● Extracted information
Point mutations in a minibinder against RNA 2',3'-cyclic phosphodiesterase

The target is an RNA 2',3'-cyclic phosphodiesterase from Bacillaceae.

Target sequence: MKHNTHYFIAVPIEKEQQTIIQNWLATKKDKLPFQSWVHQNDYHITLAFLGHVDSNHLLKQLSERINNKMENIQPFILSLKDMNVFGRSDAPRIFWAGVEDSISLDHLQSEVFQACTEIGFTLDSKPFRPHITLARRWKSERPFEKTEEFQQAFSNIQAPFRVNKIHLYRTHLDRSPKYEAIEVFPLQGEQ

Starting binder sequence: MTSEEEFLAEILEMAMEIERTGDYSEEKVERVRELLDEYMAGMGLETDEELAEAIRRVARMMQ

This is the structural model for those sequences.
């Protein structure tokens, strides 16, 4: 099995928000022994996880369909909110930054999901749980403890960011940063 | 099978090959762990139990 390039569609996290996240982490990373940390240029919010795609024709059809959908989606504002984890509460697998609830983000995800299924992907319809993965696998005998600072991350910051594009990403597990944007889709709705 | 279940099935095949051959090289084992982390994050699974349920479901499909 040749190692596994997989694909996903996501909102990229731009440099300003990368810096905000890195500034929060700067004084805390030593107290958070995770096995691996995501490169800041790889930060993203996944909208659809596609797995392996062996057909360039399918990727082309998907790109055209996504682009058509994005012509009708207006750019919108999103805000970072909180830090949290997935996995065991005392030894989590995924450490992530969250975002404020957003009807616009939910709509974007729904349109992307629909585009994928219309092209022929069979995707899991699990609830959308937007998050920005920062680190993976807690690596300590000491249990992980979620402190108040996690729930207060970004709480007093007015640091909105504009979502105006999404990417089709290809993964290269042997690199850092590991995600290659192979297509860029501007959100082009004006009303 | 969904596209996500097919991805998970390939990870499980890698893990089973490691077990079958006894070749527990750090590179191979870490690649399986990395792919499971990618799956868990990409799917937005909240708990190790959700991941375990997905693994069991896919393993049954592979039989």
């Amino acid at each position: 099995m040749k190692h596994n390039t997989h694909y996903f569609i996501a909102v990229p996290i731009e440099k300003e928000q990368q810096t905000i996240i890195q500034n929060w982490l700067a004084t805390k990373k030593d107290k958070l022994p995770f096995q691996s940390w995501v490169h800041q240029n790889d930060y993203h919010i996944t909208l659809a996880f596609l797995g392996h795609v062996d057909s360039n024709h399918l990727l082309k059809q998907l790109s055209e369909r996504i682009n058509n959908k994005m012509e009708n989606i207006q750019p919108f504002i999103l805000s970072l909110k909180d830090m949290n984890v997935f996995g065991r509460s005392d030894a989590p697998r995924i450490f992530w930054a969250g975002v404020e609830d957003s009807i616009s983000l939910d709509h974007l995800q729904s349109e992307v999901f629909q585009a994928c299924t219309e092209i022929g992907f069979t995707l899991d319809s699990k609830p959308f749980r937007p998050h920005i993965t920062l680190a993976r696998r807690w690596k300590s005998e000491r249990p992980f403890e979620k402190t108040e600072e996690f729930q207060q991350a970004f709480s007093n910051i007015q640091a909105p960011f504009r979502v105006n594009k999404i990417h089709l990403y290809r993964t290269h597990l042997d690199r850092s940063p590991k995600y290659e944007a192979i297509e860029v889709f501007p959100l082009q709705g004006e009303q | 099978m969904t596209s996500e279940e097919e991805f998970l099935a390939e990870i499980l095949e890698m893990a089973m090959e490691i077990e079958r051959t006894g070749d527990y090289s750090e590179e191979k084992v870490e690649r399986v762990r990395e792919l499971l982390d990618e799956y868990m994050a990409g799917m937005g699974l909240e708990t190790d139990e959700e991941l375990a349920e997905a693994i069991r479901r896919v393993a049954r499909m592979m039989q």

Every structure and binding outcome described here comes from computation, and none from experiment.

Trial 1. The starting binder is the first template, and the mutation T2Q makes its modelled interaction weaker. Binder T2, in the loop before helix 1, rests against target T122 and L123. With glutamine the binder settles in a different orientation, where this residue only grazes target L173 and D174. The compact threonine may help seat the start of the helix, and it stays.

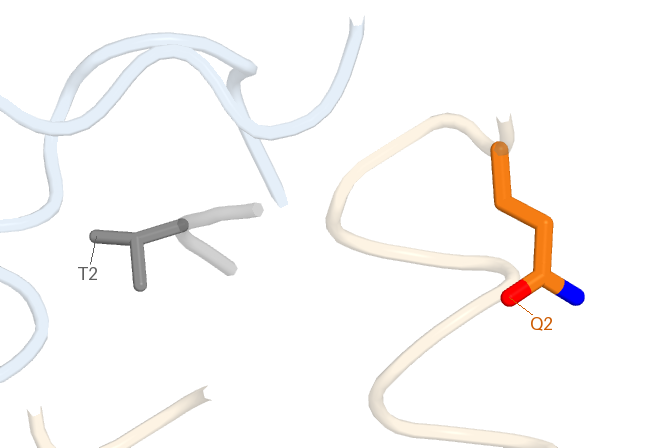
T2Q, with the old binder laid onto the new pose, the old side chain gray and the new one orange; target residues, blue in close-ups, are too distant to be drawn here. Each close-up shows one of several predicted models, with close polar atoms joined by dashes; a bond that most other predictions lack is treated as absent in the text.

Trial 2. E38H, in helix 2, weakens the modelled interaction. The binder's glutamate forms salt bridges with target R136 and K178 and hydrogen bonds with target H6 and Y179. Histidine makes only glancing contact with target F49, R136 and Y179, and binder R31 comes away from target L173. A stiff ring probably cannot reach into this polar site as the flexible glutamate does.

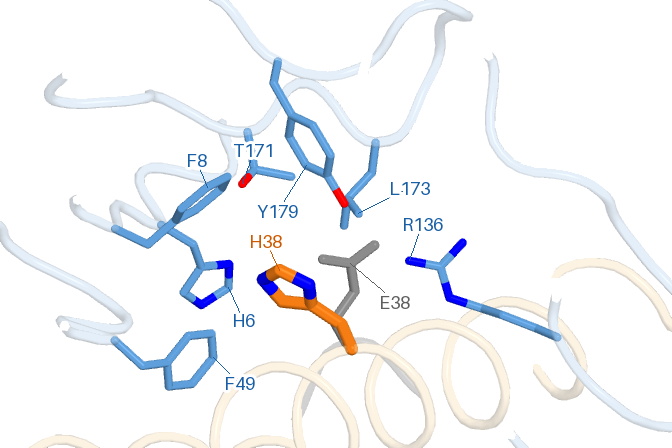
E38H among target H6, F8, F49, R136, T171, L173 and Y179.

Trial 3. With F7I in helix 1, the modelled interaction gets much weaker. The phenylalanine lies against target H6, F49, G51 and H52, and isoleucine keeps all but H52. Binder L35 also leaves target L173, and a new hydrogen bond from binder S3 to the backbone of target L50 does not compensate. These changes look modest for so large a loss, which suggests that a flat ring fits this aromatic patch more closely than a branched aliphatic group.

● Your task
Give an exact copy of the data, and omit any pictures it holds.

● Exercise response
Point mutations in a minibinder against RNA 2',3'-cyclic phosphodiesterase

The target is an RNA 2',3'-cyclic phosphodiesterase from Bacillaceae.

Target sequence: MKHNTHYFIAVPIEKEQQTIIQNWLATKKDKLPFQSWVHQNDYHITLAFLGHVDSNHLLKQLSERINNKMENIQPFILSLKDMNVFGRSDAPRIFWAGVEDSISLDHLQSEVFQACTEIGFTLDSKPFRPHITLARRWKSERPFEKTEEFQQAFSNIQAPFRVNKIHLYRTHLDRSPKYEAIEVFPLQGEQ

Starting binder sequence: MTSEEEFLAEILEMAMEIERTGDYSEEKVERVRELLDEYMAGMGLETDEELAEAIRRVARMMQ

This is the structural model for those sequences.
């Protein structure tokens, strides 16, 4: 099995928000022994996880369909909110930054999901749980403890960011940063 | 099978090959762990139990 390039569609996290996240982490990373940390240029919010795609024709059809959908989606504002984890509460697998609830983000995800299924992907319809993965696998005998600072991350910051594009990403597990944007889709709705 | 279940099935095949051959090289084992982390994050699974349920479901499909 040749190692596994997989694909996903996501909102990229731009440099300003990368810096905000890195500034929060700067004084805390030593107290958070995770096995691996995501490169800041790889930060993203996944909208659809596609797995392996062996057909360039399918990727082309998907790109055209996504682009058509994005012509009708207006750019919108999103805000970072909180830090949290997935996995065991005392030894989590995924450490992530969250975002404020957003009807616009939910709509974007729904349109992307629909585009994928219309092209022929069979995707899991699990609830959308937007998050920005920062680190993976807690690596300590000491249990992980979620402190108040996690729930207060970004709480007093007015640091909105504009979502105006999404990417089709290809993964290269042997690199850092590991995600290659192979297509860029501007959100082009004006009303 | 969904596209996500097919991805998970390939990870499980890698893990089973490691077990079958006894070749527990750090590179191979870490690649399986990395792919499971990618799956868990990409799917937005909240708990190790959700991941375990997905693994069991896919393993049954592979039989």
């Amino acid at each position: 099995m040749k190692h596994n390039t997989h694909y996903f569609i996501a909102v990229p996290i731009e440099k300003e928000q990368q810096t905000i996240i890195q500034n929060w982490l700067a004084t805390k990373k030593d107290k958070l022994p995770f096995q691996s940390w995501v490169h800041q240029n790889d930060y993203h919010i996944t909208l659809a996880f596609l797995g392996h795609v062996d057909s360039n024709h399918l990727l082309k059809q998907l790109s055209e369909r996504i682009n058509n959908k994005m012509e009708n989606i207006q750019p919108f504002i999103l805000s970072l909110k909180d830090m949290n984890v997935f996995g065991r509460s005392d030894a989590p697998r995924i450490f992530w930054a969250g975002v404020e609830d957003s009807i616009s983000l939910d709509h974007l995800q729904s349109e992307v999901f629909q585009a994928c299924t219309e092209i022929g992907f069979t995707l899991d319809s699990k609830p959308f749980r937007p998050h920005i993965t920062l680190a993976r696998r807690w690596k300590s005998e000491r249990p992980f403890e979620k402190t108040e600072e996690f729930q207060q991350a970004f709480s007093n910051i007015q640091a909105p960011f504009r979502v105006n594009k999404i990417h089709l990403y290809r993964t290269h597990l042997d690199r850092s940063p590991k995600y290659e944007a192979i297509e860029v889709f501007p959100l082009q709705g004006e009303q | 099978m969904t596209s996500e279940e097919e991805f998970l099935a390939e990870i499980l095949e890698m893990a089973m090959e490691i077990e079958r051959t006894g070749d527990y090289s750090e590179e191979k084992v870490e690649r399986v762990r990395e792919l499971l982390d990618e799956y868990m994050a990409g799917m937005g699974l909240e708990t190790d139990e959700e991941l375990a349920e997905a693994i069991r479901r896919v393993a049954r499909m592979m039989q």

Every structure and binding outcome described here comes from computation, and none from experiment.

Trial 1. The starting binder is the first template, and the mutation T2Q makes its modelled interaction weaker. Binder T2, in the loop before helix 1, rests against target T122 and L123. With glutamine the binder settles in a different orientation, where this residue only grazes target L173 and D174. The compact threonine may help seat the start of the helix, and it stays.

T2Q, with the old binder laid onto the new pose, the old side chain gray and the new one orange; target residues, blue in close-ups, are too distant to be drawn here. Each close-up shows one of several predicted models, with close polar atoms joined by dashes; a bond that most other predictions lack is treated as absent in the text.

Trial 2. E38H, in helix 2, weakens the modelled interaction. The binder's glutamate forms salt bridges with target R136 and K178 and hydrogen bonds with target H6 and Y179. Histidine makes only glancing contact with target F49, R136 and Y179, and binder R31 comes away from target L173. A stiff ring probably cannot reach into this polar site as the flexible glutamate does.

E38H among target H6, F8, F49, R136, T171, L173 and Y179.

Trial 3. With F7I in helix 1, the modelled interaction gets much weaker. The phenylalanine lies against target H6, F49, G51 and H52, and isoleucine keeps all but H52. Binder L35 also leaves target L173, and a new hydrogen bond from binder S3 to the backbone of target L50 does not compensate. These changes look modest for so large a loss, which suggests that a flat ring fits this aromatic patch more closely than a branched aliphatic group.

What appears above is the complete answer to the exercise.